§ **EXERCISE REQUIREMENTS**
Every line from the one with "Interviewer: And Thr96Tyr, near" up to and including the one with "Asp100Arg superimposed on" is to be output exactly as it appears below; pictures are not.

** Opening AVAILABLE DATA block **

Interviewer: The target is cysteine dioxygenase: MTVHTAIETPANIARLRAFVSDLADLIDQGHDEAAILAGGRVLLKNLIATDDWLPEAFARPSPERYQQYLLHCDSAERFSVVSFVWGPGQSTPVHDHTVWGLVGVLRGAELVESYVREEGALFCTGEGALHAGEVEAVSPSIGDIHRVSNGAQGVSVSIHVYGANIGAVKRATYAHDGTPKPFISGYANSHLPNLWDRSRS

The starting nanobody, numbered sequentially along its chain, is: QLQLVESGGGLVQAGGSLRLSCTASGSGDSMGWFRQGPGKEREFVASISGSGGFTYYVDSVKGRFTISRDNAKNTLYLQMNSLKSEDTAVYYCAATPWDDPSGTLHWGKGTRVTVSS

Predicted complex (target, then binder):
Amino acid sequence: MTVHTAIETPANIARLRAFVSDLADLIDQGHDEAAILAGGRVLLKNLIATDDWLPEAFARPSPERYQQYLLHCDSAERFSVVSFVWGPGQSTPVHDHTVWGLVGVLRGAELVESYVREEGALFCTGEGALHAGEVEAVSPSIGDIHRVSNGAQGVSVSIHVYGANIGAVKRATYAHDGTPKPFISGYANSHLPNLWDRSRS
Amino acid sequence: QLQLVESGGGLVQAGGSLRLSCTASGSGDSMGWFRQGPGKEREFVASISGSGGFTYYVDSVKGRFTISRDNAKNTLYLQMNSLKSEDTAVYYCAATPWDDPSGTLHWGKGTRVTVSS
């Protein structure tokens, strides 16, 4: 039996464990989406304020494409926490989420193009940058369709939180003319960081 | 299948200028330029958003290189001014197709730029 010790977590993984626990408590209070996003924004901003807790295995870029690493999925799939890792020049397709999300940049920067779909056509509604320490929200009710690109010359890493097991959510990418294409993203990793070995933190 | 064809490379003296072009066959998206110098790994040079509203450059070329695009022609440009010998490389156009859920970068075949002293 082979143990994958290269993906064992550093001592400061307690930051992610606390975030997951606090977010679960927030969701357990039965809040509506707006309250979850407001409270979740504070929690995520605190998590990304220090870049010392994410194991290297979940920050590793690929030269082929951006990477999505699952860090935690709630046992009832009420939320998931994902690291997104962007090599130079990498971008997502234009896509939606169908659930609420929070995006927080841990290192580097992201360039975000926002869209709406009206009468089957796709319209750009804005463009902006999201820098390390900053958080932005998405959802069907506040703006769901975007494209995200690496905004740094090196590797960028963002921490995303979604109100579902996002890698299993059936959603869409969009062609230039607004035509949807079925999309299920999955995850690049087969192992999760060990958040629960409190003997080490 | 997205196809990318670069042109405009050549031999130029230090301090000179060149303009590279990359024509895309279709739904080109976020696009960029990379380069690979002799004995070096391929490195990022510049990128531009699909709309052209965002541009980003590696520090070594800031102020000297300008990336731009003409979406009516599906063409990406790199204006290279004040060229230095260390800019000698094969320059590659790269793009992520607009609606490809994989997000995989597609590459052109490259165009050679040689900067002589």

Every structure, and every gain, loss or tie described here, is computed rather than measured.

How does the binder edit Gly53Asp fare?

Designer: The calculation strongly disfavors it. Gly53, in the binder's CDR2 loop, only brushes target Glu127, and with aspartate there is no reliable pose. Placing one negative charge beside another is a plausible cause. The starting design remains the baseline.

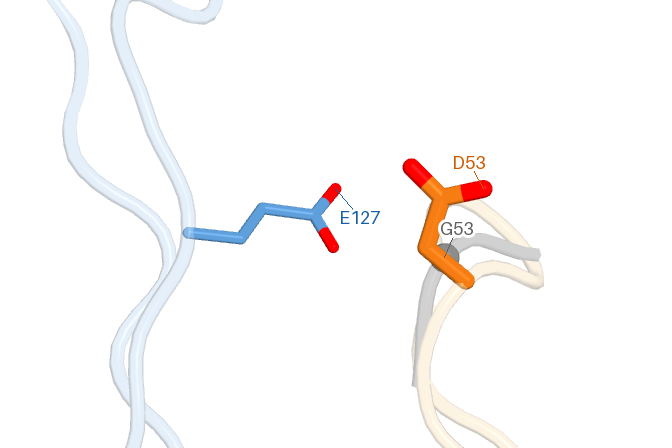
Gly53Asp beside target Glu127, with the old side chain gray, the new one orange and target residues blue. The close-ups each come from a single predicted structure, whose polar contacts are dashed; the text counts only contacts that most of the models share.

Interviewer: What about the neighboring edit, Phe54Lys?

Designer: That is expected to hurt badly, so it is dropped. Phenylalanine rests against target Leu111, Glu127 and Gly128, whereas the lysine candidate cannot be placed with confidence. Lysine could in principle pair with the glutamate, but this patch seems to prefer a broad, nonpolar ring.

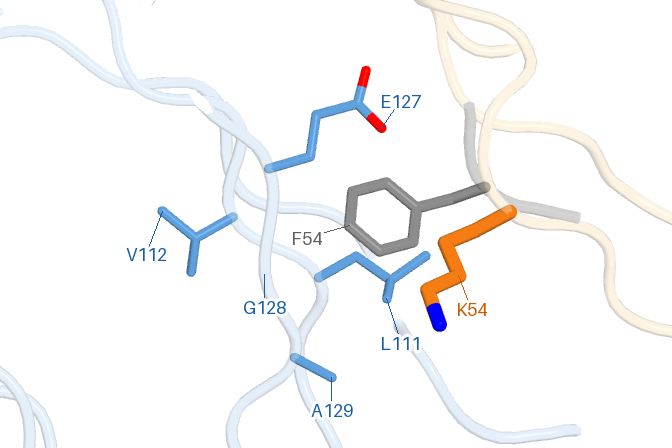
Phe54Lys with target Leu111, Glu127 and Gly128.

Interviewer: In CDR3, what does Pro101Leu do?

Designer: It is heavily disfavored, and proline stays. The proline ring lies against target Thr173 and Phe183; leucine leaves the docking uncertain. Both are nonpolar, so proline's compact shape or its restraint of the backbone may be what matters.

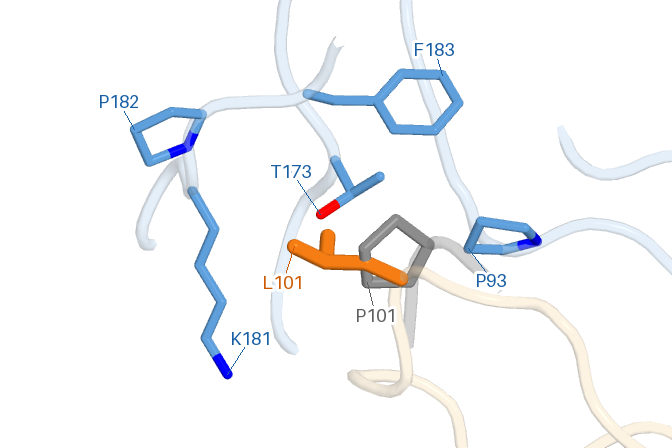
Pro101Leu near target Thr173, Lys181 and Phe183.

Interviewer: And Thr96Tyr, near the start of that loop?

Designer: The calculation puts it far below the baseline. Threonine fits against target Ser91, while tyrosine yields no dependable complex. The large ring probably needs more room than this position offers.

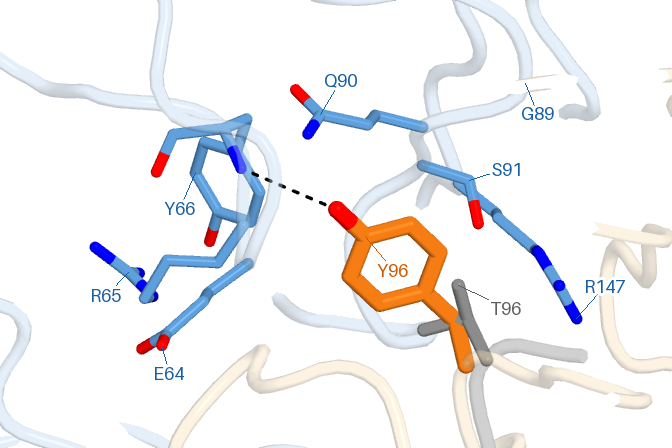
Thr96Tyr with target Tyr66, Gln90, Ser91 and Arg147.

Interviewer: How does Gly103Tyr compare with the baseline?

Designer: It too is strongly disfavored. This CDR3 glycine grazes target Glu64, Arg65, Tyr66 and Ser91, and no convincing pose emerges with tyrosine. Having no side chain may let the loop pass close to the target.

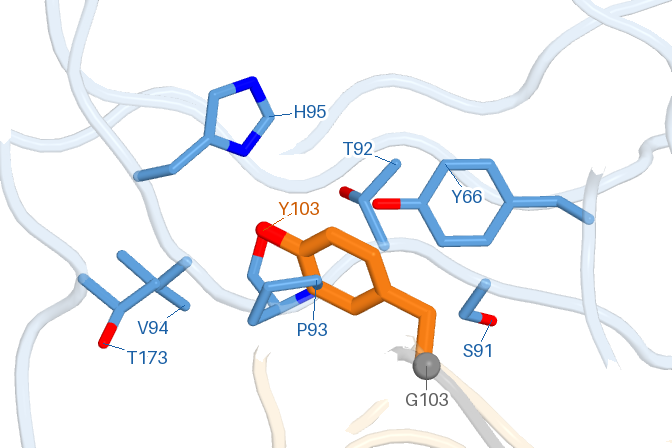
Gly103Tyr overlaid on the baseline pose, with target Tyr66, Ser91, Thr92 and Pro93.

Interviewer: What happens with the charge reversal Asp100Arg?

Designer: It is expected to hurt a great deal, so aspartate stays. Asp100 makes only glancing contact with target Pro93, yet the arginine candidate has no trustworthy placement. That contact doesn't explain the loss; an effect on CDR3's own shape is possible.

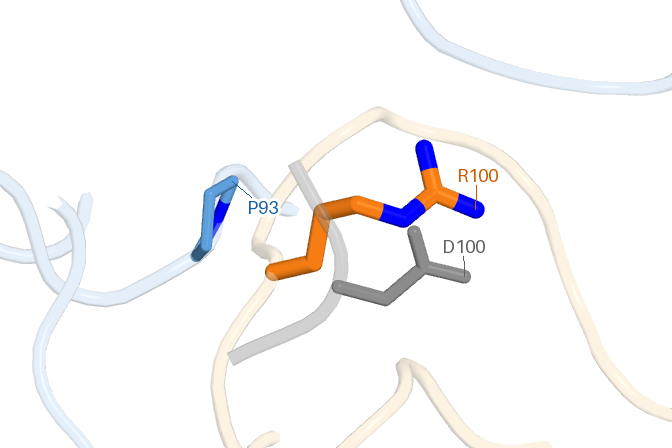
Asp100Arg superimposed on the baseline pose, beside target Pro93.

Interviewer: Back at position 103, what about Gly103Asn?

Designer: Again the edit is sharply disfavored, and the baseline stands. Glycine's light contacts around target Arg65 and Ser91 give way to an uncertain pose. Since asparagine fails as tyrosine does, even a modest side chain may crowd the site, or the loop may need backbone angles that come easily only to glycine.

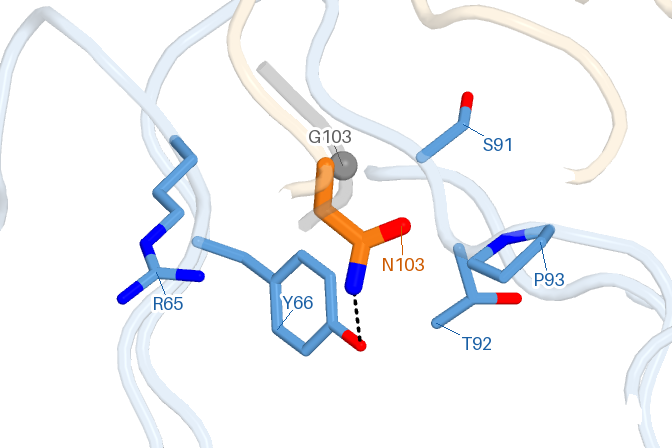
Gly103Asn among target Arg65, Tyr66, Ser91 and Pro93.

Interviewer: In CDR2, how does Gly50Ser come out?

** Closing AVAILABLE DATA block **

§ **THE ANSWER**
Interviewer: And Thr96Tyr, near the start of that loop?

Designer: The calculation puts it far below the baseline. Threonine fits against target Ser91, while tyrosine yields no dependable complex. The large ring probably needs more room than this position offers.

Thr96Tyr with target Tyr66, Gln90, Ser91 and Arg147.

Interviewer: How does Gly103Tyr compare with the baseline?

Designer: It too is strongly disfavored. This CDR3 glycine grazes target Glu64, Arg65, Tyr66 and Ser91, and no convincing pose emerges with tyrosine. Having no side chain may let the loop pass close to the target.

Gly103Tyr overlaid on the baseline pose, with target Tyr66, Ser91, Thr92 and Pro93.

Interviewer: What happens with the charge reversal Asp100Arg?

Designer: It is expected to hurt a great deal, so aspartate stays. Asp100 makes only glancing contact with target Pro93, yet the arginine candidate has no trustworthy placement. That contact doesn't explain the loss; an effect on CDR3's own shape is possible.

Asp100Arg superimposed on the baseline pose, beside target Pro93.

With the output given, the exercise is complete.